For whatever reason, the Jew Bernstein does not identify Le Happy Merchant as Le Happy Merchant, but instead calls him “Jew-bwa-ha-ha.gif.”  He also claims “we” (unclear if he means the Jews, the Buzzfeed staff or if he refers to his own person as “we”) found the man who drew it, while in actual physical reality (as opposed to the Jew fantasy world), /pol/ figured out A. Wyatt Mann was Nick Bougas like four years ago.

He begins by mourning the reality of meme culture.

What is most significant about this image isn’t the thing itself — there is far more creative, and far more disturbing, anti-Jewish imagery out there — but its sheer ubiquity. A Google reverse image search for “Jew-bwa-ha-ha.gif,” as the file is most frequently, but not always, named, returns 1,210 matches. It’s unquestionably the most popular anti-Semitic image on the internet, and if one pauses to think about the scope and reach of the internet, it’s easy to make an argument that “Jew-bwa-ha-ha.gif” is the most widely seen anti-Semitic image in history.

So where did it come from, and how is it used?

The drawing has become a mainstay not just of the internet presence of political causes that are sometimes or usually anti-Semitic in their rhetoric, but an established unit in the set of images that comprises the visual language of Reddit, and 4chan, and dozens of other internet fora. And just like every other unit in this set, from photographs and GIFs we find hilarious and adorable to those we find offensive and disgusting, it exists not just as a single image but as a template, a base model for more ornate iterations.

Indeed, the modifications of Jew-bwa-ha-ha.gif are endless.

He does not attempt to explain why so many people hate the Jews and thus desire to mock them with this image.

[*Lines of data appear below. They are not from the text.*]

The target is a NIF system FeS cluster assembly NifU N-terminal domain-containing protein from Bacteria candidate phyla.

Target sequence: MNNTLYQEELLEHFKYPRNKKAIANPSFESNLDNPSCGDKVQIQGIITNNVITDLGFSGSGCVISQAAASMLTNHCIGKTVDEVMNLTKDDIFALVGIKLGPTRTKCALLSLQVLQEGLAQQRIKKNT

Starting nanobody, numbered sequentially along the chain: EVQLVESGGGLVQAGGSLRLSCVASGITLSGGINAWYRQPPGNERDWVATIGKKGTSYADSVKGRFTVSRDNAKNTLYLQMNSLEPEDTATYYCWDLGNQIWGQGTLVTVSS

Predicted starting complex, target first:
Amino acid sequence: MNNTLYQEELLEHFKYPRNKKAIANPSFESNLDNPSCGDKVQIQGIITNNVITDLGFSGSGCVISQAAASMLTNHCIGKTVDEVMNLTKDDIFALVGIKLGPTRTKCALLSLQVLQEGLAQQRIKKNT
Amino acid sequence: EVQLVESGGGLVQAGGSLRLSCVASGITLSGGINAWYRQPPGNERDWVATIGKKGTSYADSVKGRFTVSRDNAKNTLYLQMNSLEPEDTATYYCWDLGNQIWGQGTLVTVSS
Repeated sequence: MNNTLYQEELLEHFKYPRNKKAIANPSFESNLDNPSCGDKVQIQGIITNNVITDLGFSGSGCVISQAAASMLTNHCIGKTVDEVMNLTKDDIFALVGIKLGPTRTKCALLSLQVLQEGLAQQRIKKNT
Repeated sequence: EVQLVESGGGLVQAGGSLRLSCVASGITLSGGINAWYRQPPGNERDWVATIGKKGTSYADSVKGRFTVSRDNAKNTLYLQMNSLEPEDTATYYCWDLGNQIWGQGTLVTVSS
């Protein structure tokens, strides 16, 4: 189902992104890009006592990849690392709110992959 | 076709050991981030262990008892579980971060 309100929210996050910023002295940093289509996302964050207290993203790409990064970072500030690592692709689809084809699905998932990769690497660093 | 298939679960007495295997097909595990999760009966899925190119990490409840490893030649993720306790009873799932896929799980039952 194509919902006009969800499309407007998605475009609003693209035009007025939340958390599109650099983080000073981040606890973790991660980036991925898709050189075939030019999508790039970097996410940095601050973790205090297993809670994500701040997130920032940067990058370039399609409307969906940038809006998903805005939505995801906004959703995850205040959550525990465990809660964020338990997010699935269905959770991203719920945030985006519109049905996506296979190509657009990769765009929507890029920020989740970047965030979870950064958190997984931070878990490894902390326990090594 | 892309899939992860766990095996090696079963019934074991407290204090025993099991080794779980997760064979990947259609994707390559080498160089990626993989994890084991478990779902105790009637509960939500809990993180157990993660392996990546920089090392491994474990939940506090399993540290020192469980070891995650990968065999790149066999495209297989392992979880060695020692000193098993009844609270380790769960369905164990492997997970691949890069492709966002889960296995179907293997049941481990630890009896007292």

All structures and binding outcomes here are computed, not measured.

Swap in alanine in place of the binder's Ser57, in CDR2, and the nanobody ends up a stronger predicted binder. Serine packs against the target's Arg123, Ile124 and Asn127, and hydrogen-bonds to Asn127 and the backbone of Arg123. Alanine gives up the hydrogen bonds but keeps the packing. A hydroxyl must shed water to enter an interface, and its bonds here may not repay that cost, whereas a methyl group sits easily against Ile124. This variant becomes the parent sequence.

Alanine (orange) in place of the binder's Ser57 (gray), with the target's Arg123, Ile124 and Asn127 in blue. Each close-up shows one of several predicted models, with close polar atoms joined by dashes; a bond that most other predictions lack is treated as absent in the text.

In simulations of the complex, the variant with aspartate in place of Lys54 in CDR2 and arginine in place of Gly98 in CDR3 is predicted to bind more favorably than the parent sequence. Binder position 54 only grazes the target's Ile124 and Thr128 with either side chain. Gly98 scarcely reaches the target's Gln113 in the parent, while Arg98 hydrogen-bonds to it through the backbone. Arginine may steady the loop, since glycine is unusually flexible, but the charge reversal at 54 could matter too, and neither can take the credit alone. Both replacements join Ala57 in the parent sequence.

In fact, he spins it that “maybe they don’t really hate us” and “it’s just for shock value.”

Then the dumb Jew has to call up USHMM to find out if the picture was personally drawn by Adolf Hitler himself.

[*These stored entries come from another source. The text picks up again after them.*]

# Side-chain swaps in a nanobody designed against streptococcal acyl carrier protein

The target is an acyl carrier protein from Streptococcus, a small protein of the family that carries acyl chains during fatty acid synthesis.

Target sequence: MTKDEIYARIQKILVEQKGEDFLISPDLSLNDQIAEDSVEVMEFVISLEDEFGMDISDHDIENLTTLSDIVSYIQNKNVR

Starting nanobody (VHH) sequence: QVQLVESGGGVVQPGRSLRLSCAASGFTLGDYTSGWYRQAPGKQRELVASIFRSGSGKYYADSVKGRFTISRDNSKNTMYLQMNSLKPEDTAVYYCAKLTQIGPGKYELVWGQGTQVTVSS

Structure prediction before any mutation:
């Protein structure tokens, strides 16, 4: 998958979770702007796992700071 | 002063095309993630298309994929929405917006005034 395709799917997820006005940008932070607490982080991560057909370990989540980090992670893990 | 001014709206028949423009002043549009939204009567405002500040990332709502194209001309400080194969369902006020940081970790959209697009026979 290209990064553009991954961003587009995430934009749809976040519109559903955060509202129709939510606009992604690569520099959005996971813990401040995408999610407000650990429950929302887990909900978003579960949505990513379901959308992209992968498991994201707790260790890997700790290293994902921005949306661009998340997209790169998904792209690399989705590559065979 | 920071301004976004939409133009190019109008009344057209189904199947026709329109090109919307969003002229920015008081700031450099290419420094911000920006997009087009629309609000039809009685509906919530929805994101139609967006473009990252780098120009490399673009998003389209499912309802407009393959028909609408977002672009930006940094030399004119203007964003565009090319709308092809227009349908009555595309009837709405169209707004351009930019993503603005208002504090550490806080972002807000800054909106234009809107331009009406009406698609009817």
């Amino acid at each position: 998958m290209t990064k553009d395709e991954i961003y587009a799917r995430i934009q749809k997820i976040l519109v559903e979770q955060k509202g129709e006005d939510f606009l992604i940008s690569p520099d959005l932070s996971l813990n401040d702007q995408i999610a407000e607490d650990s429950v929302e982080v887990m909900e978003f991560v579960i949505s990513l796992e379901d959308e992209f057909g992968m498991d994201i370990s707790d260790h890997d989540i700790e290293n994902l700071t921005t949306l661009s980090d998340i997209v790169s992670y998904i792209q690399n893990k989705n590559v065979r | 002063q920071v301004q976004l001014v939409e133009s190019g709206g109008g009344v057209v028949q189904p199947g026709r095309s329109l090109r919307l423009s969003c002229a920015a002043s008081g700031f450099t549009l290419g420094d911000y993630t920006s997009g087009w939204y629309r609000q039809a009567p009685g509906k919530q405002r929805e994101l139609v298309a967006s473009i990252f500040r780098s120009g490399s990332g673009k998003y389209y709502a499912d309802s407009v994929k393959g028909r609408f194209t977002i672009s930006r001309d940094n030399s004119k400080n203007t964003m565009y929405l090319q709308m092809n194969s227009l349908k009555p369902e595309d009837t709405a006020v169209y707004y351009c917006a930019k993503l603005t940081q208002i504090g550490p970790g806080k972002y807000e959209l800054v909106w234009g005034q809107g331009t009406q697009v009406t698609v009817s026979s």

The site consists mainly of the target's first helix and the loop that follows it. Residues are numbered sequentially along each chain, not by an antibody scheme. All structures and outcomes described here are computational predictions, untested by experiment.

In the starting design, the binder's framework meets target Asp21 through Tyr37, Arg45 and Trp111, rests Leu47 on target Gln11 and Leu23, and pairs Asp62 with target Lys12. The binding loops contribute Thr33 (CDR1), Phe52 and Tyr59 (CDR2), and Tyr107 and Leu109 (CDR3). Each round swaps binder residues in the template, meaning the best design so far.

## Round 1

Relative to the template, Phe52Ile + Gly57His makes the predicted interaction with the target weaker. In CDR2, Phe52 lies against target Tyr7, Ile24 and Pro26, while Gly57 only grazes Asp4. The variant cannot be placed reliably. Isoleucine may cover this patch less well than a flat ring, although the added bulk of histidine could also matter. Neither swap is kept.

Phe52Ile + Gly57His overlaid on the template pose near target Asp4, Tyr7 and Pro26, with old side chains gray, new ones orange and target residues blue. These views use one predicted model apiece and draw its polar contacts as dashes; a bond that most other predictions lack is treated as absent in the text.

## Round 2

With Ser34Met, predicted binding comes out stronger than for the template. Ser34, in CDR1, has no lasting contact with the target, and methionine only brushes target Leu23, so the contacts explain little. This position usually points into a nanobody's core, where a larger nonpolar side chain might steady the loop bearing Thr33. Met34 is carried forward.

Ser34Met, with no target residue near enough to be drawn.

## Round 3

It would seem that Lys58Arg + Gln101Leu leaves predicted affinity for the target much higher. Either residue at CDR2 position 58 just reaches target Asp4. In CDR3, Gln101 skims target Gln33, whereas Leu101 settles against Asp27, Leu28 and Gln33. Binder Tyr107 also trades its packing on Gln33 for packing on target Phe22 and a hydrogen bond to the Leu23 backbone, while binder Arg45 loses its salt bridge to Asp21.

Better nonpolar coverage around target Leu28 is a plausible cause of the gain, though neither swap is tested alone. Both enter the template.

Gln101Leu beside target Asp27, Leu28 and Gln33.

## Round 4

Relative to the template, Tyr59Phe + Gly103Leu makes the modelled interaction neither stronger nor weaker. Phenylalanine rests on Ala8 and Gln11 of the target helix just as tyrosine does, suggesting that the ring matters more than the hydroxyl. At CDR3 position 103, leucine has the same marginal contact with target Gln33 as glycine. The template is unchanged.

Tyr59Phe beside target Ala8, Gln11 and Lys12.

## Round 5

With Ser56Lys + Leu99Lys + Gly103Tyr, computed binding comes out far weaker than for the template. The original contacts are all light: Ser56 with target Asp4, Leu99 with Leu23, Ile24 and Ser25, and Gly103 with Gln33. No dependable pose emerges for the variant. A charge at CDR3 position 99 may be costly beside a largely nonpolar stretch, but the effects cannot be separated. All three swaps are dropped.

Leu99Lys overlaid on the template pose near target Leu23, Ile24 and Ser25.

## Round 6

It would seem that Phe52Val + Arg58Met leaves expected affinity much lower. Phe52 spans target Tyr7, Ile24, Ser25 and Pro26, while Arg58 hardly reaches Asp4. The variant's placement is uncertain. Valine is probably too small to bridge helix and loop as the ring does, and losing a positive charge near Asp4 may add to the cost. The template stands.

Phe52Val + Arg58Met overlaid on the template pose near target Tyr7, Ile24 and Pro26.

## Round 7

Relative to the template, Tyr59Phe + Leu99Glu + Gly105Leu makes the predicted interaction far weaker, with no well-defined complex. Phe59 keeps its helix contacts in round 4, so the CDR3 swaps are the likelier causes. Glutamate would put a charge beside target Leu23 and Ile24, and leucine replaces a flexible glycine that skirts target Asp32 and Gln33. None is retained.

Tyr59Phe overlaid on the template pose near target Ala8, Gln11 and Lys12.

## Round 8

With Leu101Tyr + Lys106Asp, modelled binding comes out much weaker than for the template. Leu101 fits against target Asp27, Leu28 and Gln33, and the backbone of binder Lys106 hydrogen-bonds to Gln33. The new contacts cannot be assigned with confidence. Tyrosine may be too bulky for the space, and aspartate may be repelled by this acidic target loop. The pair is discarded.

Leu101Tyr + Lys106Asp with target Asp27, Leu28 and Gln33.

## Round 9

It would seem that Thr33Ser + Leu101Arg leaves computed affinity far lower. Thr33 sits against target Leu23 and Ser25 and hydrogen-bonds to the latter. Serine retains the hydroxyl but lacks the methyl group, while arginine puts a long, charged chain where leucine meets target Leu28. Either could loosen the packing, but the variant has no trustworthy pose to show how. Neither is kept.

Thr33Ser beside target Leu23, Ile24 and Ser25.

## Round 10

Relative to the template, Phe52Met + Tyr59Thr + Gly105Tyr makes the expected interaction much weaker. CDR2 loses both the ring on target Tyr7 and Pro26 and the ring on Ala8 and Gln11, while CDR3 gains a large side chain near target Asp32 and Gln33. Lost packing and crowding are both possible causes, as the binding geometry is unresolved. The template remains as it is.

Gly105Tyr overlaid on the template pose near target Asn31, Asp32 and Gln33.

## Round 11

According to Judith Cohen, the chief photo archivist for the United States Holocaust Memorial Museum, the image isn’t a Nazi Party caricature at all, though it does clearly bear the influence of Philipp Ruprecht, the Stürmer cartoonist who was sentenced to six years of hard labor after World War II for his work.

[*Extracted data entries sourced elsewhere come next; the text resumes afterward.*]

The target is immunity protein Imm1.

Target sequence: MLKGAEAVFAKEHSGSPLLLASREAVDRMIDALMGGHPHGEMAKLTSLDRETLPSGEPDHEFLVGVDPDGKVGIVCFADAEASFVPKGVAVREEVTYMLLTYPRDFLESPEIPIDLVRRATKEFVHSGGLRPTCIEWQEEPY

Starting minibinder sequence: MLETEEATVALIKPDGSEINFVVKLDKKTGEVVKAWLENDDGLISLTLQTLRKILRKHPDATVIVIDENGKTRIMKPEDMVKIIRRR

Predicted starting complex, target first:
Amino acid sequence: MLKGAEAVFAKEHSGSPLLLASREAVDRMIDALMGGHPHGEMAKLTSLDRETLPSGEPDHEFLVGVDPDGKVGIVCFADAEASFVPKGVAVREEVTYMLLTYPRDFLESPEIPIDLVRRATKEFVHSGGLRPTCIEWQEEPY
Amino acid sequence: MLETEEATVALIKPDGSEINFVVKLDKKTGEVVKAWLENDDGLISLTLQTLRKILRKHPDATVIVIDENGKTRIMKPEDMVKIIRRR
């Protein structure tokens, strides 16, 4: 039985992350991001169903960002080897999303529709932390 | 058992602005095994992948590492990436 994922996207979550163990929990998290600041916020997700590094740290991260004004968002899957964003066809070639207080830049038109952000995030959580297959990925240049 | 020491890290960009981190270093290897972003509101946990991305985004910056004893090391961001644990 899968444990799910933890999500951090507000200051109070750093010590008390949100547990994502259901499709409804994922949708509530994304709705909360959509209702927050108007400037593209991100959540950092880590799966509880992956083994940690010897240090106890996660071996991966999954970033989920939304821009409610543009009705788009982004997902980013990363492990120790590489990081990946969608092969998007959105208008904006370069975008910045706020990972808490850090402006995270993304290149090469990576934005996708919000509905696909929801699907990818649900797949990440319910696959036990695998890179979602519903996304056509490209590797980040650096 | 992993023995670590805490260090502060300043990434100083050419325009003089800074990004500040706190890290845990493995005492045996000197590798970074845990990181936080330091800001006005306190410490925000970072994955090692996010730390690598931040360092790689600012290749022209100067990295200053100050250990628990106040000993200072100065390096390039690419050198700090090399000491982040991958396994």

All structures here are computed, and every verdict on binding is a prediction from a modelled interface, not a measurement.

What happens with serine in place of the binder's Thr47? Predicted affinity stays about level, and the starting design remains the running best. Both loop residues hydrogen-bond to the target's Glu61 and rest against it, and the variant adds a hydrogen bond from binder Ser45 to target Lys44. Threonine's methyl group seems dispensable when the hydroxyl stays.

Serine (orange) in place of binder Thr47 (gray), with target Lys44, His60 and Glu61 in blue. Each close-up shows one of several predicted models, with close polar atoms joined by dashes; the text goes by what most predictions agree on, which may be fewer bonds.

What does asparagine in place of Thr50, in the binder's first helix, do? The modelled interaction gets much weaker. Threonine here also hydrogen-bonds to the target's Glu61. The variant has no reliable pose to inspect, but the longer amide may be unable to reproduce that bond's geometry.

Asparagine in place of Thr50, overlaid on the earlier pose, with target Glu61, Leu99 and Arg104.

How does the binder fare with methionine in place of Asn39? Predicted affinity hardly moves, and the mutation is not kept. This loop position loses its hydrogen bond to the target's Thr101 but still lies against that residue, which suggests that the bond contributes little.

The rest of the stupid and boring article is just him going through making know-nothings think he is the World’s Greatest Jew Detective for having discovered Nick Bougas drew the Merchant, when the only detective work he would have had to do is go on /pol/ and ask someone, since everyone there has known this for years.

Funnily enough, he makes a point to go into Bougas’ motivations, deciding that most likely he was just a counter-culture guy opposed to political correctness, who didn’t really hate the Jews and want to see them rounded up and shipped to some gigantic concentration camp somewhere in Africa or Antarctica.

Nick Bougas, Patton Oswalt and Jim Goad
Nick Bougas, Patton Oswalt and Jim Goad

This is a theme I’m seeing more and more with these Jews.  Instead of pushing this “oy vey, we’re victims, everyone hates us and is trying to turn us into lampshades” business, they are opting instead for a “nah, people don’t really hate us, they just give us a hard time for laughs” approach.

If I had to guess, I would assert that we are witnessing the Jewish hive-mind catch on to the reality that when people hear of others hating the Jews they are no longer saying “oh you poor dear!  I’ll help you stop them from making you into a lampshade!”  And instead saying “yeah, all of these people do hate you, merchant.  I’m thinking that with so many people across the planet hating you, they probably have a reason.  What did you do?”